Villa05 wrote: » You assume house price drops will be the same across all house types. Demographics would suggest that there would be considerably more demand for entry level homes such as starter homes and apartments. Consequently it would be safe to assume that larger homes would experience larger percentage price drops than entry level homes
Pussyhands wrote: » :rolleyes::rolleyes::rolleyes::rolleyes: Man uses same username on two of the most popular websites in Ireland and it's stalking :rolleyes::rolleyes::rolleyes::rolleyes:
Rex Disgusting Tariff wrote: If you buy a house for 200k with 10 or even 20% down and there's a 30% drop in prices whilst you still owe over 70%, you won't be able to sell up to trade up.
Bob24 wrote: » We were discussing the risk of the person wanting to upgrade falling into negative equity though, which as I mentioned is not a material risk for all homeowners. What you are referring to is different, and yes I agree a market crash would reduce offer a lot due to many people being unable to sell because they are in negative equity. But at the same reduced offer doesn’t mean no offer at all and since demand would also reduce a lot, things would balance out. For exemple during the worst times of the previous crash it was possible to acquire any type of property.

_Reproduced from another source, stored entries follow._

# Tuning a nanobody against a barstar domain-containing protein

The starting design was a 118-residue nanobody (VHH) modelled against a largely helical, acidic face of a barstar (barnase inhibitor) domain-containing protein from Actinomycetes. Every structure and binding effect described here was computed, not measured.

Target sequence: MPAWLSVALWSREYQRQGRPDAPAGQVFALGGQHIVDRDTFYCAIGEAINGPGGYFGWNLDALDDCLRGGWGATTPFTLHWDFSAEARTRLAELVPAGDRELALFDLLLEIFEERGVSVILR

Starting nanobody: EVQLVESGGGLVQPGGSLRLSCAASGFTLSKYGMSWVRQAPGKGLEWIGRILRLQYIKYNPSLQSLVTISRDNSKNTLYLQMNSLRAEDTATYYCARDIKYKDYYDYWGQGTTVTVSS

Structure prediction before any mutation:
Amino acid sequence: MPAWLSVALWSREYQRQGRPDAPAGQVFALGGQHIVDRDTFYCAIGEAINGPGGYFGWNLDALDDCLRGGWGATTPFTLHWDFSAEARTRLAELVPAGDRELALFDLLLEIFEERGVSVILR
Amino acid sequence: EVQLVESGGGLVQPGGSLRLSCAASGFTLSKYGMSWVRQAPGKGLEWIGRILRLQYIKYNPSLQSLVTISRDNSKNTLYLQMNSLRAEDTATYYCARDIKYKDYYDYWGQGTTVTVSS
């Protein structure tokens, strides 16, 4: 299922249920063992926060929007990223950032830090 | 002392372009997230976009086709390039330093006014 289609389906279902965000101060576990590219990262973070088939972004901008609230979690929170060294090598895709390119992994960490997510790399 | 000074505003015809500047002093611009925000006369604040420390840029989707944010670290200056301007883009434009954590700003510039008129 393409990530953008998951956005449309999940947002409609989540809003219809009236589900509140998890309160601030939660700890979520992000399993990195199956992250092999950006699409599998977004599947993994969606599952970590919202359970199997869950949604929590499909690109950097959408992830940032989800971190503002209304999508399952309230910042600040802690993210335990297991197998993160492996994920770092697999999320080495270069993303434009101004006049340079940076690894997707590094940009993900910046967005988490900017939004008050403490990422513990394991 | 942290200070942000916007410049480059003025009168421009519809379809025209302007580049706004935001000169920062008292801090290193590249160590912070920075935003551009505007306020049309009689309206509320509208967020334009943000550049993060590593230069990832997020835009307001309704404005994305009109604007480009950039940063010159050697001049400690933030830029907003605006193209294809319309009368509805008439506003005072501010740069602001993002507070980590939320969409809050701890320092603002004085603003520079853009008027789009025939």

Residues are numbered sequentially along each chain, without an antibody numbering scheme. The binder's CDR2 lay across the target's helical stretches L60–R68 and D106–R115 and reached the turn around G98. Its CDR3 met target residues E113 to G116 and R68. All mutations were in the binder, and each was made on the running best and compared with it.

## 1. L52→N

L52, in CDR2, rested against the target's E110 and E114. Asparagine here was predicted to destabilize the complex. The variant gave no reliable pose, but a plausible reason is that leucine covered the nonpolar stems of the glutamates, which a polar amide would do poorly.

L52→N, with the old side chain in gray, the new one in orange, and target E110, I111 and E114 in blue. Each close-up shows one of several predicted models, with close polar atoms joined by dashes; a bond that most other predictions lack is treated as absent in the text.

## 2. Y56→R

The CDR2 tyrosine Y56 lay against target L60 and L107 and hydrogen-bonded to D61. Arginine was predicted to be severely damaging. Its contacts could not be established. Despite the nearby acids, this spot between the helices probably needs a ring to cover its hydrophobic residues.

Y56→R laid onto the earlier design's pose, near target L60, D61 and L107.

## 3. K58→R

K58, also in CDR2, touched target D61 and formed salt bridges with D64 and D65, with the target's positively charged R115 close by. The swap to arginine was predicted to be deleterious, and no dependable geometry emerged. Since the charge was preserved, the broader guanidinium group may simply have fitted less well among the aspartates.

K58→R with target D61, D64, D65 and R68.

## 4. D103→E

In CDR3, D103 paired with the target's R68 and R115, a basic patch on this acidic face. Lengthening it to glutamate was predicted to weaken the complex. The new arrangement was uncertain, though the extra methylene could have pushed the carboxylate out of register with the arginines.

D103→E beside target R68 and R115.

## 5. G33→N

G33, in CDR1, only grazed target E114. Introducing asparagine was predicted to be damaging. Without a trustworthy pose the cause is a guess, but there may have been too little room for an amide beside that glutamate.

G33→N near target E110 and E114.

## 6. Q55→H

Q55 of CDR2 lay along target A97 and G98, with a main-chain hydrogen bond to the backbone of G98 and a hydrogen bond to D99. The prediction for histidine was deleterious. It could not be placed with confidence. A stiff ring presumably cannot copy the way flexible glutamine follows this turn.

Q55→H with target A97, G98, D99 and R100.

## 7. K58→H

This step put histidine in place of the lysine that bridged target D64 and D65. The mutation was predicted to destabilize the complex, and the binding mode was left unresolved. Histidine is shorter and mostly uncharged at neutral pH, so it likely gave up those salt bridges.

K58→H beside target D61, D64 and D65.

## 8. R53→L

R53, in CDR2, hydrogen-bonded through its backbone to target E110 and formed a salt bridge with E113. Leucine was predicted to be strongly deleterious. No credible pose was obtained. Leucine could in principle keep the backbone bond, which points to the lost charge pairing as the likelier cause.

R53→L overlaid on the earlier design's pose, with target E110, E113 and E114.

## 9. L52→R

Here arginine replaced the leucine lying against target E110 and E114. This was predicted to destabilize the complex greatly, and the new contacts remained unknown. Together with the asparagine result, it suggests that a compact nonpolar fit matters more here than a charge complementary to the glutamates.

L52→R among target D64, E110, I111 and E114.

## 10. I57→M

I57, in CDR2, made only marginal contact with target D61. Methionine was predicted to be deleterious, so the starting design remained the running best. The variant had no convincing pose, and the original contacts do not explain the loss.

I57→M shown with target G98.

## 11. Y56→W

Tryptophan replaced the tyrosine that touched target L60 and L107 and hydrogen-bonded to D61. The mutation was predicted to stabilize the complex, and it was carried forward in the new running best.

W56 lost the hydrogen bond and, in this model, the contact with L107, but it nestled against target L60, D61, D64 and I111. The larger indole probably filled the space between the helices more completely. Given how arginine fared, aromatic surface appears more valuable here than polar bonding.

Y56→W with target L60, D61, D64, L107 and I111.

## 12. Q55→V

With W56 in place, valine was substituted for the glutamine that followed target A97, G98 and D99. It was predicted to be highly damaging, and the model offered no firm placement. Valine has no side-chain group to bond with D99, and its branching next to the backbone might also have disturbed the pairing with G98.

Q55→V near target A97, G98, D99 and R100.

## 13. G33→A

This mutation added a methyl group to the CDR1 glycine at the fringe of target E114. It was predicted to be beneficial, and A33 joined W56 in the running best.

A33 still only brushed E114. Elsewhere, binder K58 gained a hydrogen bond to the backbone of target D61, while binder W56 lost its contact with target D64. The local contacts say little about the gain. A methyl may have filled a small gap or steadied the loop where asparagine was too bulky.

It indeed took longer to find one you like due to restricted offer, but at the same time because of reduced demand once you had found one there was a lot less competition to get it and pretty much no bidding wars.
Rex Disgusting Tariff wrote: » But it's a fair assumption. If the arse falls out of the market, then the houses which will be most affected are those which they would want to be trading up to, when in fact these are the ones more likely to be unable to sell due to negative equity.
donkeyoaty0099 wrote: » Wow that's creepy levels of stalking.